**Excerpts from a dataset**
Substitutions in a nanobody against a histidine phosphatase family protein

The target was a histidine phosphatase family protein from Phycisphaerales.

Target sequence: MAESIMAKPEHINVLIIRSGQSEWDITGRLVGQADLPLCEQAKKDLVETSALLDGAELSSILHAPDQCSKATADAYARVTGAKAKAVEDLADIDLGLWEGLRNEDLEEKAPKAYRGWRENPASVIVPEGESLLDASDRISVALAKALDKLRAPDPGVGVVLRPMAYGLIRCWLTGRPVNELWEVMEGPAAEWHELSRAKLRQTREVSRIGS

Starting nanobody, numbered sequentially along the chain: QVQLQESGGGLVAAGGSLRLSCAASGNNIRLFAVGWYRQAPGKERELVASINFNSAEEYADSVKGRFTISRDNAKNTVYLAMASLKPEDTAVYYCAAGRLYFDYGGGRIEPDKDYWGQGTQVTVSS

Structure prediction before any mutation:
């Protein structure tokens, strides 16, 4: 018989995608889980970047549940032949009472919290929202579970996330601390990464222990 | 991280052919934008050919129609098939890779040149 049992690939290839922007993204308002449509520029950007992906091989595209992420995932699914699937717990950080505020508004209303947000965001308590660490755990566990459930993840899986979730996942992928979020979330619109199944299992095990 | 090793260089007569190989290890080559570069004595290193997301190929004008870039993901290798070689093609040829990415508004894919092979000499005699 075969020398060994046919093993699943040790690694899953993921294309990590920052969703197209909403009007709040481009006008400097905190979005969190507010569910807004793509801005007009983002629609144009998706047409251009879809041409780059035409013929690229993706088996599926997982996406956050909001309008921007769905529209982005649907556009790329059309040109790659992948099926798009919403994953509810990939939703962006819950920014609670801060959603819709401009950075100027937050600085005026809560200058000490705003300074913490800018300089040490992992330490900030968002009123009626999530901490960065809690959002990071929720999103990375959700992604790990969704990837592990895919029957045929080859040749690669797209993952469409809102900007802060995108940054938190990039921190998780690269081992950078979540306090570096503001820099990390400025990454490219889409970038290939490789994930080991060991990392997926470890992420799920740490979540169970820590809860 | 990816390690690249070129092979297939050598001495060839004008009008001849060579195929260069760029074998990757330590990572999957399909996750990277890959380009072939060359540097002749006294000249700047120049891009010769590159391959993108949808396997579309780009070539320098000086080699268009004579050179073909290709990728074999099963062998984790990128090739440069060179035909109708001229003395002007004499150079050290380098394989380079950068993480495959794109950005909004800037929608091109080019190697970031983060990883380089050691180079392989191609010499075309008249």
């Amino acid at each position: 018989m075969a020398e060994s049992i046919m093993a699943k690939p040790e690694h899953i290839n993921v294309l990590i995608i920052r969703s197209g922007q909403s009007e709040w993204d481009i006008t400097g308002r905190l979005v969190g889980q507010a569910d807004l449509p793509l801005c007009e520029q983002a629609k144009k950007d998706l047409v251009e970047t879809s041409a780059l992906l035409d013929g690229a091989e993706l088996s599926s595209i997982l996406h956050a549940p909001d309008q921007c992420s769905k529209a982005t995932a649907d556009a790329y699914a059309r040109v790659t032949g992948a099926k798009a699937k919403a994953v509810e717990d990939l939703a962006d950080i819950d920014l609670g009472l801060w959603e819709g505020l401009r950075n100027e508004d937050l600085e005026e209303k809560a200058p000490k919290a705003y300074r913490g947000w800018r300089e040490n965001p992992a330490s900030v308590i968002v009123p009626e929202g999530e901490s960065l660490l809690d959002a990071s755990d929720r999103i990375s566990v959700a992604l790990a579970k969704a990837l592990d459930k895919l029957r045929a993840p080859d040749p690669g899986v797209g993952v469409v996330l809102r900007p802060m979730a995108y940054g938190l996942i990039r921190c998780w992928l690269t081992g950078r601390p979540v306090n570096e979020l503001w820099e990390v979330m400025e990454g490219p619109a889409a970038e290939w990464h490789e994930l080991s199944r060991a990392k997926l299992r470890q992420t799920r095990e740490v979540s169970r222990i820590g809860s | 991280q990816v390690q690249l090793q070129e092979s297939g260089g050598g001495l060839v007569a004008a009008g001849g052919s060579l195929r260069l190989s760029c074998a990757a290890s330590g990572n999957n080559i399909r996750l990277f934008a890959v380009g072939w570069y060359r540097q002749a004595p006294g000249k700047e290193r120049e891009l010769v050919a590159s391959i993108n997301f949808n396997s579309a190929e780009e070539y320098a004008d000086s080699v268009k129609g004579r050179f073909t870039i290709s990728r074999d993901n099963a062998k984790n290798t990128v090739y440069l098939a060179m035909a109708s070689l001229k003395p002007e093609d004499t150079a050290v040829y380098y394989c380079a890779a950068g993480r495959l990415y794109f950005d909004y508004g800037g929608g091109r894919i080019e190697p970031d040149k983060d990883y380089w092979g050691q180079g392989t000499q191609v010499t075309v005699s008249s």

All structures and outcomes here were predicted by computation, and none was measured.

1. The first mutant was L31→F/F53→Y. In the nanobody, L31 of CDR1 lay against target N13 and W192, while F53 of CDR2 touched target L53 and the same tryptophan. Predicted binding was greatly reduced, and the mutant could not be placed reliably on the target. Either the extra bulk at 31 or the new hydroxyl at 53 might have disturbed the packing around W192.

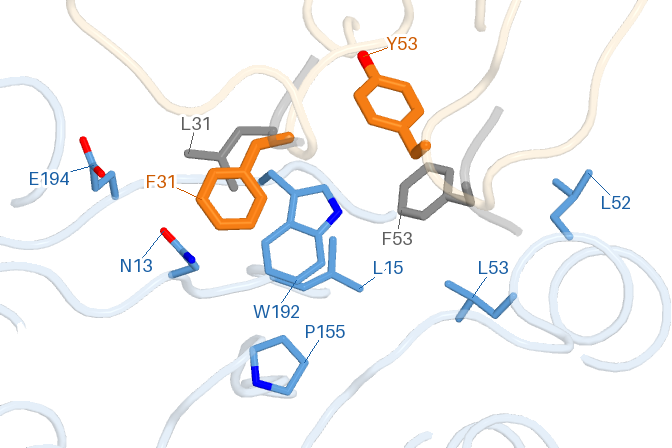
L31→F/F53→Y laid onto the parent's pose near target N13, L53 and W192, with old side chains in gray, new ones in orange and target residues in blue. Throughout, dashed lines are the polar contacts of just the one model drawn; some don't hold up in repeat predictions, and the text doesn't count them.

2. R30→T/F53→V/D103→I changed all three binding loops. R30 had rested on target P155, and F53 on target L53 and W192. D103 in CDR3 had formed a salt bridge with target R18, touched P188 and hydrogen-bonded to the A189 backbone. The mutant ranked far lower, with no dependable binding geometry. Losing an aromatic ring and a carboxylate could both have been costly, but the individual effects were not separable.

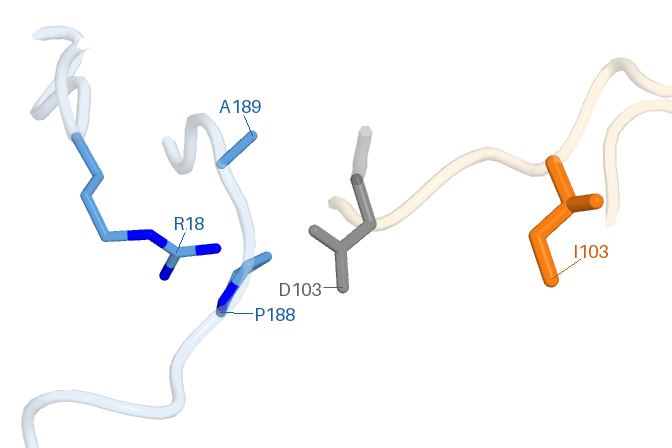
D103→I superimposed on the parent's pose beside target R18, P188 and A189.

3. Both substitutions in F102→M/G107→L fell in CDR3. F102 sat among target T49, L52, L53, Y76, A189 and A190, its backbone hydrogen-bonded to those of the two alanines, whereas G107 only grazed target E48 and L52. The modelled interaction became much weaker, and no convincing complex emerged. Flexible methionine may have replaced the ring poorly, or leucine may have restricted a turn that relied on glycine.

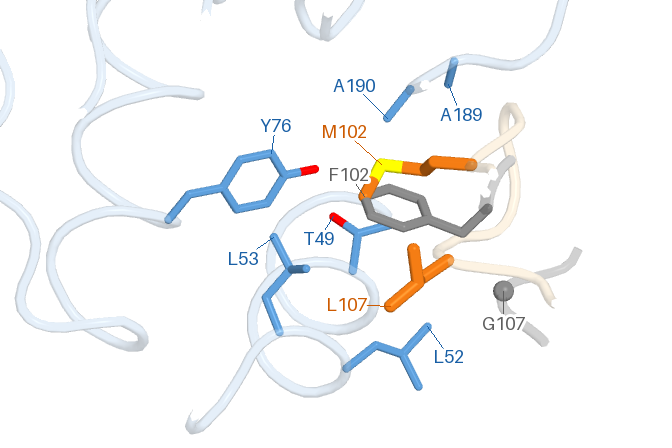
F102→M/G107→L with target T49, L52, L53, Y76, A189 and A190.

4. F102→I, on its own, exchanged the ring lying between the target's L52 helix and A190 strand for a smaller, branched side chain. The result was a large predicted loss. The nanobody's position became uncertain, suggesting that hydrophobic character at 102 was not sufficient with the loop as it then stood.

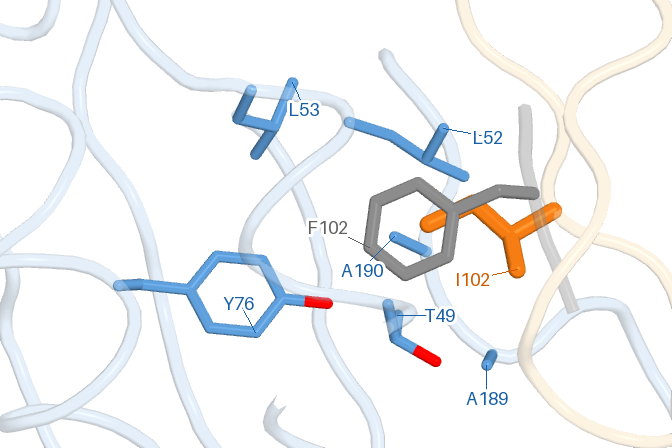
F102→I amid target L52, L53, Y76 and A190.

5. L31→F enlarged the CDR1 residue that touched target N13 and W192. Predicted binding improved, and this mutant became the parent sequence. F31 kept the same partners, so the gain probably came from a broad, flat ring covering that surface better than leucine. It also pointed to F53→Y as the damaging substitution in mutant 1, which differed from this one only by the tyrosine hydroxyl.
* * *
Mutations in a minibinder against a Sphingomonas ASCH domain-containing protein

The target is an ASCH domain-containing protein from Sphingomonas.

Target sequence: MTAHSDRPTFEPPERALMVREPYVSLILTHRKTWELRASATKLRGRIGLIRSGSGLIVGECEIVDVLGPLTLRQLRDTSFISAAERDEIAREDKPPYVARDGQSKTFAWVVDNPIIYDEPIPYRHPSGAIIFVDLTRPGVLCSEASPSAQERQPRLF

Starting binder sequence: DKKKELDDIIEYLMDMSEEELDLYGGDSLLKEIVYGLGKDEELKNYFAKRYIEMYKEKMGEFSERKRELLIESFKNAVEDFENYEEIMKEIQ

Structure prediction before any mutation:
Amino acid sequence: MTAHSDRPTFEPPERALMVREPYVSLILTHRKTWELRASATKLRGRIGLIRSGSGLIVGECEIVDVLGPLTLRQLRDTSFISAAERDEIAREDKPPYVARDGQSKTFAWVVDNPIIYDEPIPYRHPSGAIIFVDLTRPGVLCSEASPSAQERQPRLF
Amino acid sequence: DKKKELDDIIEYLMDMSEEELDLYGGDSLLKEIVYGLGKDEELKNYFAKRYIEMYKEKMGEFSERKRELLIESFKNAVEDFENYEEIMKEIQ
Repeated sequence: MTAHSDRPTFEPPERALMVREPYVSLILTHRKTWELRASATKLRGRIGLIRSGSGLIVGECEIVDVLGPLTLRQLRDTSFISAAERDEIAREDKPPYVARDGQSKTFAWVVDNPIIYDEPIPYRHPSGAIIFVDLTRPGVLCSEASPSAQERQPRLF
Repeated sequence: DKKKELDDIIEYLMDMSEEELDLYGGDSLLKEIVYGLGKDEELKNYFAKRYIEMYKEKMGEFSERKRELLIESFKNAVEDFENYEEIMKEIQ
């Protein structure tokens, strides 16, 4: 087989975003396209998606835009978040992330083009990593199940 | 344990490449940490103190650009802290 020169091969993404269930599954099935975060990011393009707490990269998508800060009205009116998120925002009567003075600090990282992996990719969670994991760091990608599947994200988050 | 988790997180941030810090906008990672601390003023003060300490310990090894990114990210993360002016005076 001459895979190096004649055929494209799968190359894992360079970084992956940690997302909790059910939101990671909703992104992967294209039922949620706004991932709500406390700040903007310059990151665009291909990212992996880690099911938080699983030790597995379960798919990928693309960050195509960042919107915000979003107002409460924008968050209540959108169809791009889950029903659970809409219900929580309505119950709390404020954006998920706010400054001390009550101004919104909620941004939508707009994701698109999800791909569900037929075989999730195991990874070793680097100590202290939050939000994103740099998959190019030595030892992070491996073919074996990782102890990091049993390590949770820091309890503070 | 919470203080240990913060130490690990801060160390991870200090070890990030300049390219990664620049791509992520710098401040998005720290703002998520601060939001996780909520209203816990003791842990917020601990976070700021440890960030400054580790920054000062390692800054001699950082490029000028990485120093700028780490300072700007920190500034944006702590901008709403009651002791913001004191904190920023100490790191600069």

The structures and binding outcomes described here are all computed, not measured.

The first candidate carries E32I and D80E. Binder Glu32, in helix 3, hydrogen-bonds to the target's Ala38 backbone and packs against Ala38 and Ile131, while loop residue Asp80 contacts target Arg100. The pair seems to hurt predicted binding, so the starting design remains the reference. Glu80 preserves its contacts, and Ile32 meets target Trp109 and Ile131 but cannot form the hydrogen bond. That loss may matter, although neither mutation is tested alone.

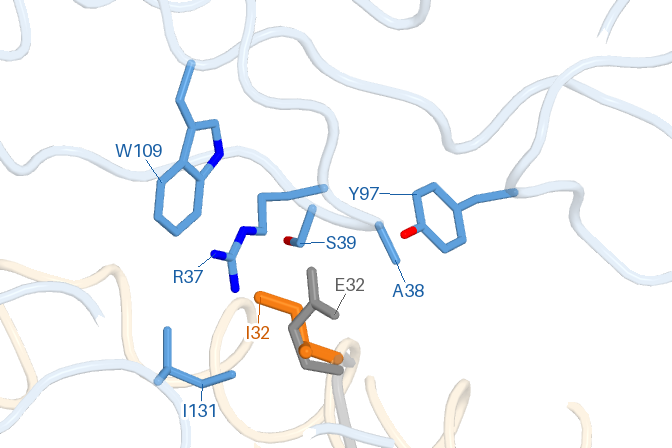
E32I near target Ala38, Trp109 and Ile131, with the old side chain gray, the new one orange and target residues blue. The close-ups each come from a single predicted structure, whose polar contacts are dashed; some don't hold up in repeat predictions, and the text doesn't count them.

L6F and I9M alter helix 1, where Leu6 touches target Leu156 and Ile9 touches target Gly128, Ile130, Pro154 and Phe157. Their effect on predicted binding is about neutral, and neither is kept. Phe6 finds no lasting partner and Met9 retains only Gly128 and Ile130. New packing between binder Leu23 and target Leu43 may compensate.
---
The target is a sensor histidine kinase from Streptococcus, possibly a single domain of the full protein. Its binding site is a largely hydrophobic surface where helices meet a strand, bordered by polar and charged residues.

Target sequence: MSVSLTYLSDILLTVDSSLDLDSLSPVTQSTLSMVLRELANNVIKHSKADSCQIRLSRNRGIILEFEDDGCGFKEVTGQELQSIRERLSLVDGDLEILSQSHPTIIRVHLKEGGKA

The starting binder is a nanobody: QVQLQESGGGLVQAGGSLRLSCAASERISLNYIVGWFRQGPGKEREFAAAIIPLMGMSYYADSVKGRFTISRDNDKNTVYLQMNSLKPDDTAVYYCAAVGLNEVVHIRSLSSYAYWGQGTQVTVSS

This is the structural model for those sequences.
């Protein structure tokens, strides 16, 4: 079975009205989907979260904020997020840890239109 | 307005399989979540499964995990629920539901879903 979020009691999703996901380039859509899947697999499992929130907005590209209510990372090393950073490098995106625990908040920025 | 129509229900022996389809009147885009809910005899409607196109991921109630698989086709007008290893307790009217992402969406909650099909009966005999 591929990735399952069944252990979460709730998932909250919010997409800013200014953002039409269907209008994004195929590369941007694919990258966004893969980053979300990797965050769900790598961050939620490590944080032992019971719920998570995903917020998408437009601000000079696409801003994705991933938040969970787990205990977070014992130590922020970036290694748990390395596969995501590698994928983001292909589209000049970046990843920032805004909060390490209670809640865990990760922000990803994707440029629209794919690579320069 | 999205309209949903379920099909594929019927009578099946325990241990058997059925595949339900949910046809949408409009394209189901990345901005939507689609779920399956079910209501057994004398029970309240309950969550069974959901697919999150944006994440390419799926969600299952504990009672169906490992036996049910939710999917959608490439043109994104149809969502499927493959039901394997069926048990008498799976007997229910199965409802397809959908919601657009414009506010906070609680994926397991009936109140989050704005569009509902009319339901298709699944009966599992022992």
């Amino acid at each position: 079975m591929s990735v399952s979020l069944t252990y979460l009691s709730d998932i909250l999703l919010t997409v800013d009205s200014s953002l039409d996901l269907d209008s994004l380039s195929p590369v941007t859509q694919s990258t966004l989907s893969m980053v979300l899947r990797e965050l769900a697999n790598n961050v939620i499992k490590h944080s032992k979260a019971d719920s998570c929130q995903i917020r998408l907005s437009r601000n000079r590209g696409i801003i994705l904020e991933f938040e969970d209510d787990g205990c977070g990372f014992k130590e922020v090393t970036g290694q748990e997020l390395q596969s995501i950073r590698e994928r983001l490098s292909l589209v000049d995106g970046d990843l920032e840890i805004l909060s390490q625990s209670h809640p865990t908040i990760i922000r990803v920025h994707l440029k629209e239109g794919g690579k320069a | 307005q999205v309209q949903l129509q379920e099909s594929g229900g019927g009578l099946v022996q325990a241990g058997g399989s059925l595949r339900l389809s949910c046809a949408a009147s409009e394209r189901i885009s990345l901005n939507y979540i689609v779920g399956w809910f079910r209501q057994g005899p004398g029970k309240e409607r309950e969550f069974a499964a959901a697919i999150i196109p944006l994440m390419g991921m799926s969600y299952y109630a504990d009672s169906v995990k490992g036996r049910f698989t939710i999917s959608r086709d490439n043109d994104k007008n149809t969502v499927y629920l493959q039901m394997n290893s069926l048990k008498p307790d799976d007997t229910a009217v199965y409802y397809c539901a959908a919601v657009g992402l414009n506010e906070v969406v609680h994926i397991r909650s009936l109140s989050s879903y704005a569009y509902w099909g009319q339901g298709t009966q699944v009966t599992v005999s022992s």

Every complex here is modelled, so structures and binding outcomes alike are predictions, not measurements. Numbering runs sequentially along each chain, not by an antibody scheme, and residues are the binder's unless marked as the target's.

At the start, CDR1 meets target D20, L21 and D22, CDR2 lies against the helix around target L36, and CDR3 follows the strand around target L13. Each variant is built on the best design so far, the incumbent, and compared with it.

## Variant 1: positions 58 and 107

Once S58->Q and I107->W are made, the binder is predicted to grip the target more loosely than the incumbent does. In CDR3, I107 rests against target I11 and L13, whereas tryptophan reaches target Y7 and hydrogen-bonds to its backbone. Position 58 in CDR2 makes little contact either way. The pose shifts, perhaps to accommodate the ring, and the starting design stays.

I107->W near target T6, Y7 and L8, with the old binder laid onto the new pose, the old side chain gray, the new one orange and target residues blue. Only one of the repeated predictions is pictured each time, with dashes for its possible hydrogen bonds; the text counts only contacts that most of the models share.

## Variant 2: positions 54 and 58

**PROMPT**
Using the data above, repeat exactly the lines that begin at the line with "## Variant 1: positions 58 and 107" and end at the line with "## Variant 2: positions 54 and 58", both ends included.

**EXPECTED ANSWER**
## Variant 1: positions 58 and 107

Once S58->Q and I107->W are made, the binder is predicted to grip the target more loosely than the incumbent does. In CDR3, I107 rests against target I11 and L13, whereas tryptophan reaches target Y7 and hydrogen-bonds to its backbone. Position 58 in CDR2 makes little contact either way. The pose shifts, perhaps to accommodate the ring, and the starting design stays.

I107->W near target T6, Y7 and L8, with the old binder laid onto the new pose, the old side chain gray, the new one orange and target residues blue. Only one of the repeated predictions is pictured each time, with dashes for its possible hydrogen bonds; the text counts only contacts that most of the models share.

## Variant 2: positions 54 and 58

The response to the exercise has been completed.